Glenroy Becomes Kenmure Country Club

by Galen Reuther

Galen has been kind enough to permit us to reprint the second of a series of articles that appeared in the KPOA newsletter. Her passion is Historic Flat Rock and she invites all Kenmure residents to become members.

  • Background: The Kenmure Country Club mansion was formerly Glenroy, the home of Dr. Mitchell Campbell King of Charleston, South Carolina.

KCC2.jpg   Beautiful Glenroy, built by Dr. Mitchell King and his wife Elizabeth Middleton, who’s family created Middleton Gardens in Charleston, only became more noticeably lovely with age. Inherited by the King’s daughter, Mrs. Henrietta Bryan, it was eventually sold in 1924 to William Gordon McCabe Sr., direct descendant of George Taylor, a signer of the Declaration of Independence. The estate was still in tact on approximately 1,400 acres with 23 outbuildings, with the exception of Rutledge Cottage, which had been sold.

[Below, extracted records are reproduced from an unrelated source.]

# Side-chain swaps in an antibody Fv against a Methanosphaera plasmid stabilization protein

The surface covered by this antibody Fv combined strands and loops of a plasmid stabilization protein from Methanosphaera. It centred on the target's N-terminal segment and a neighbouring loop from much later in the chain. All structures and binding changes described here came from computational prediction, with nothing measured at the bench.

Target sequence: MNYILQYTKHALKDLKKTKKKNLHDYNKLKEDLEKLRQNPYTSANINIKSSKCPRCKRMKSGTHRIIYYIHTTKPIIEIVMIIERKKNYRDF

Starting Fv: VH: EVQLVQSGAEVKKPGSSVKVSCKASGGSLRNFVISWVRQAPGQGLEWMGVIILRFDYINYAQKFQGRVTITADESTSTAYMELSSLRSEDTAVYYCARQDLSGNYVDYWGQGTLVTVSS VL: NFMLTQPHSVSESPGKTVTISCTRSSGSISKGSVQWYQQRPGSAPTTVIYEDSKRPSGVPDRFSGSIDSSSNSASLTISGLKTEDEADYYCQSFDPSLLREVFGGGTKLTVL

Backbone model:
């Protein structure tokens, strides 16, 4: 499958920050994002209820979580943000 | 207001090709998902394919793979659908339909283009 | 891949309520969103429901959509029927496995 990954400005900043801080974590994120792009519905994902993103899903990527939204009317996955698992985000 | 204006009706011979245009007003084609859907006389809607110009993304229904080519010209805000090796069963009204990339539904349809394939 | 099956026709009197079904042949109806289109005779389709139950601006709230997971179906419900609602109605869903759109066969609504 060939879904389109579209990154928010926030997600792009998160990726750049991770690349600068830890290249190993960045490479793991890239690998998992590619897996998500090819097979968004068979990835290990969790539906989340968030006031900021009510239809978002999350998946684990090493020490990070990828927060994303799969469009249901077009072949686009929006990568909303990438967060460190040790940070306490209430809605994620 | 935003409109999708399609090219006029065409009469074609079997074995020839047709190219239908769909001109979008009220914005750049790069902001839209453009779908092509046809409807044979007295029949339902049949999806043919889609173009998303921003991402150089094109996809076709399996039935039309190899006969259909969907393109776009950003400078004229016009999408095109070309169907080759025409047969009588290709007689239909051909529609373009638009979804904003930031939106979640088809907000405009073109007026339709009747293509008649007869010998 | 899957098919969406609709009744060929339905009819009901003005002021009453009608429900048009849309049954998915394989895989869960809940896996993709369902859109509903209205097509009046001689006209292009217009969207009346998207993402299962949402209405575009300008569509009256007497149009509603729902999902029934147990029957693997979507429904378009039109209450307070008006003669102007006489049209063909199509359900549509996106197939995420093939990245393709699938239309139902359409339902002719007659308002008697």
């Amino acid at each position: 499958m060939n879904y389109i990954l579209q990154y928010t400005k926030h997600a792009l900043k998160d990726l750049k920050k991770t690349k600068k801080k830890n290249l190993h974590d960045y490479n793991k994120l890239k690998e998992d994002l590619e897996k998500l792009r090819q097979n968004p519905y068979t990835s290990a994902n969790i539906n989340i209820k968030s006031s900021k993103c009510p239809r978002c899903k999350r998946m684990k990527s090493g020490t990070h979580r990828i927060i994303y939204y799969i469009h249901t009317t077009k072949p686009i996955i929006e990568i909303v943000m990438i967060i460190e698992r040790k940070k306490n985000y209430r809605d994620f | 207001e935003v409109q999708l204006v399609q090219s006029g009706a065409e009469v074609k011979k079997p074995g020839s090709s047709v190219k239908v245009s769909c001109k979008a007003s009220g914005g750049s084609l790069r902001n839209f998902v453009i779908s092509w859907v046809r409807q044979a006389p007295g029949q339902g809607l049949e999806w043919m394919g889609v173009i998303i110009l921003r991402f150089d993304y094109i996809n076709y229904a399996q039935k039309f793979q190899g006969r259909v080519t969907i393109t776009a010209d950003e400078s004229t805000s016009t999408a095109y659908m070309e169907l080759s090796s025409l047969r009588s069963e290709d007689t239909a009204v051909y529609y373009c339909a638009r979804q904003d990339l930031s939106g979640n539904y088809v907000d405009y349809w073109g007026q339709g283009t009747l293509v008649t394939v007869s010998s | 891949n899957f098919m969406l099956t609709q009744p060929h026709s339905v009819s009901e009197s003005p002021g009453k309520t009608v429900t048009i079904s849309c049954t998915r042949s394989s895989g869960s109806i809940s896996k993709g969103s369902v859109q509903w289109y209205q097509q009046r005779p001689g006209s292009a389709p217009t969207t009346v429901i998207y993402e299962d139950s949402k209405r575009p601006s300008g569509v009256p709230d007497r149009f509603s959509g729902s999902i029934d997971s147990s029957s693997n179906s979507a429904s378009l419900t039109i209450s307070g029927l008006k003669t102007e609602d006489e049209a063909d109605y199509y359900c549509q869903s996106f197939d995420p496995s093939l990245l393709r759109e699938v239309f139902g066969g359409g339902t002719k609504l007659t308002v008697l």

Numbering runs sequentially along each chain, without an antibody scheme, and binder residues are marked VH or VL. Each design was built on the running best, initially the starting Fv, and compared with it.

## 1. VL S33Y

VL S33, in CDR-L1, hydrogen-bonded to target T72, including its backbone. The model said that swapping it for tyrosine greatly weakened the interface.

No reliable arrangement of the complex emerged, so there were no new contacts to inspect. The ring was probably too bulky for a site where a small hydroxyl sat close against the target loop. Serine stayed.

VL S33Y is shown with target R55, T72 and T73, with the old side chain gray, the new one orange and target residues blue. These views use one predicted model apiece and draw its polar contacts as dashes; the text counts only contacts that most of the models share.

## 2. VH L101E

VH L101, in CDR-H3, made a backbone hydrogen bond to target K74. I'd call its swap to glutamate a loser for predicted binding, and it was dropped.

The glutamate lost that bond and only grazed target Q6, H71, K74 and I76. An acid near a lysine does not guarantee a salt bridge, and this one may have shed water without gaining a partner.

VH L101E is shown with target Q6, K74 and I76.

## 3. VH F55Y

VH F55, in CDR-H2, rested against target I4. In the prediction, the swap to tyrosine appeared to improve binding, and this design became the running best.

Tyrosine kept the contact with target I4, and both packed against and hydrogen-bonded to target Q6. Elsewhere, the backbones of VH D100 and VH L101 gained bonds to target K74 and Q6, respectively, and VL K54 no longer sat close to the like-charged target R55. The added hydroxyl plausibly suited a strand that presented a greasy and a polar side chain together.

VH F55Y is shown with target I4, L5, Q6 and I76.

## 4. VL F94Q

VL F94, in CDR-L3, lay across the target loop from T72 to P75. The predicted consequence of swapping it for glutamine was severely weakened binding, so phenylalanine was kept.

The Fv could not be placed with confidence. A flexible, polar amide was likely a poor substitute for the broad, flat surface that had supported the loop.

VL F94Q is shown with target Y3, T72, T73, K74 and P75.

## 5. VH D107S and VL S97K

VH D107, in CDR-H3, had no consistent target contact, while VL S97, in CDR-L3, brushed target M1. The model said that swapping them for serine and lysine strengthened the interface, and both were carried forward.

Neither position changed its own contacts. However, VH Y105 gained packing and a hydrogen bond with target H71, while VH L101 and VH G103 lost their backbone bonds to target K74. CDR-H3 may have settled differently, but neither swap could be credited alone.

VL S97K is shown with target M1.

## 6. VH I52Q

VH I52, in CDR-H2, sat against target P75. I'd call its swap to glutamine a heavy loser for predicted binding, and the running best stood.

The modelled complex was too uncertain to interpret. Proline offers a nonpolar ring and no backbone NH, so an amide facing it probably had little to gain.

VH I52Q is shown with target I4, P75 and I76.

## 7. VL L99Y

   Mrs. McCabe was an avid gardener and Gordon McCabe loved to farm the estate, keeping a beautiful herd of cattle in the barns and pasture, about where the fitness center is now located, and riding horses on what is now part of the golf course. They changed the name to Kenmure, after Kenmure Castle in Scotland, home of the Gordon Clan. Where the Charleston Room is now, a side porch and circular drive lined with boxwood was added. When walking back into the main house, you can feel the “bump” in the


floor where the porch ended. They also added the beautiful wide front porch that instantly became the most popular place to entertain. When Dr. King built the estate, he brought in English gardeners to plant the bones of the landscaping. Trees were planted in groups to frame mountain views, boxwood gardens were begun, and a gracious flow of plantings installed. The McCabes extended and nourished the gardens, planting dogwood and azalea around a walking path around their spring fed lake. This lake, that we still so admire, became a focal point for Flat Rock’s young people, who came to swim in the cool, clear water with the McCabe children.

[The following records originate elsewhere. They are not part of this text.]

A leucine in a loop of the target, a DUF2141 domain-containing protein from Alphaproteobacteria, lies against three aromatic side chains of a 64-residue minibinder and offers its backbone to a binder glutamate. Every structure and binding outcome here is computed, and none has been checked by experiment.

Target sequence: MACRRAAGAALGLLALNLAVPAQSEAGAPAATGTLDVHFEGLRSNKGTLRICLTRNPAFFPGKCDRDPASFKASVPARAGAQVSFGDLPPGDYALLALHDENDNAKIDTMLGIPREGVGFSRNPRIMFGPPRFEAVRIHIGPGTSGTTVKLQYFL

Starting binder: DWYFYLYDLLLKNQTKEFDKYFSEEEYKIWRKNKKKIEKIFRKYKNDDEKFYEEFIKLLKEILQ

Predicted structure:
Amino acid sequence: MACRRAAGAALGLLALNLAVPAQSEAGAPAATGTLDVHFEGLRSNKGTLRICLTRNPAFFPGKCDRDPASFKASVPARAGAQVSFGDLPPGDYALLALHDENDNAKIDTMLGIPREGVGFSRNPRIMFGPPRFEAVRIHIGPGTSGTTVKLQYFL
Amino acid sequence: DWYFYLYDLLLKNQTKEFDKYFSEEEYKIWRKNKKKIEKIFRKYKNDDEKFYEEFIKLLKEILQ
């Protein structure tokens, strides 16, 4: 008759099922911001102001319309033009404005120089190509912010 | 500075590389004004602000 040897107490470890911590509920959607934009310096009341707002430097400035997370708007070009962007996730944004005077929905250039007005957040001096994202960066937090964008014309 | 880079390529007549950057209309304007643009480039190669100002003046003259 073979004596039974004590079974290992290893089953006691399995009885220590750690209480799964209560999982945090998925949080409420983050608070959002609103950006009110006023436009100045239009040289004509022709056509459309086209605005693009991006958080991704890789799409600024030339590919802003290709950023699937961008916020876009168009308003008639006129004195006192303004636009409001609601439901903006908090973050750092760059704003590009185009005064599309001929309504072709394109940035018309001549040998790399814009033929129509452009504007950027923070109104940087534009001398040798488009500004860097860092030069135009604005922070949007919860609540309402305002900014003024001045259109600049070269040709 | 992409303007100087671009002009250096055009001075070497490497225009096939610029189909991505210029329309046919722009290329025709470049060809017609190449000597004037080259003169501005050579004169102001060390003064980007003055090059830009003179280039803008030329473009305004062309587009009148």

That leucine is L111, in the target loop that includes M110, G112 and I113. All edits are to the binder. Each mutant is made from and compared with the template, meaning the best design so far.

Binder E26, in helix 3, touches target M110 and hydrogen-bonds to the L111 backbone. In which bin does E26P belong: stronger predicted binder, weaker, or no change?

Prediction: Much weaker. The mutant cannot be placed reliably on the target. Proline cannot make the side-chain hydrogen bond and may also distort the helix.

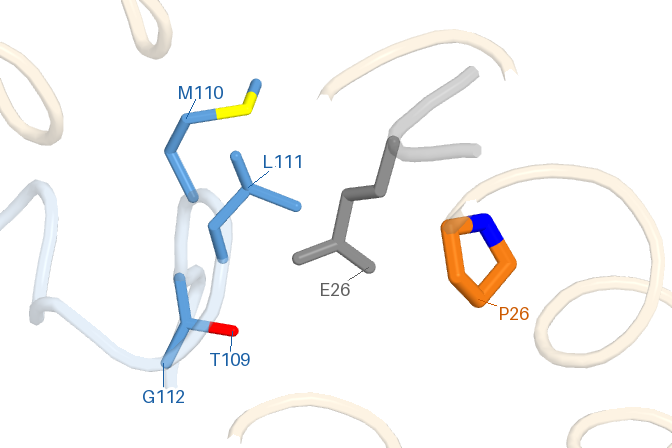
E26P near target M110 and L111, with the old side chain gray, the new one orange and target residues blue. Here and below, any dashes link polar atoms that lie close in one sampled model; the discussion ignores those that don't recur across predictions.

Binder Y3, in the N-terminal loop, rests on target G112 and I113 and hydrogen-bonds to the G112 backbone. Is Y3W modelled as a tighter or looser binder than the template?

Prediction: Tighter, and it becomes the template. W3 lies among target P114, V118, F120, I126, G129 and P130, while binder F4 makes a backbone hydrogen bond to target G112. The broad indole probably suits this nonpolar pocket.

   After Gordon McCabe, Sr., Kenmure went to Gordon McCabe Jr., Vice President and director of J.P. Stevens Textile Company. At times we take for granted so many lovely features of the mansion, such as the flying staircase, and the Adam mantles in the Sears dining room and our cocktail lounge. Kenmure was offered to President Eisenhower in 1954 as a retreat. He did not accept because of the inaccessibility of Flat Rock.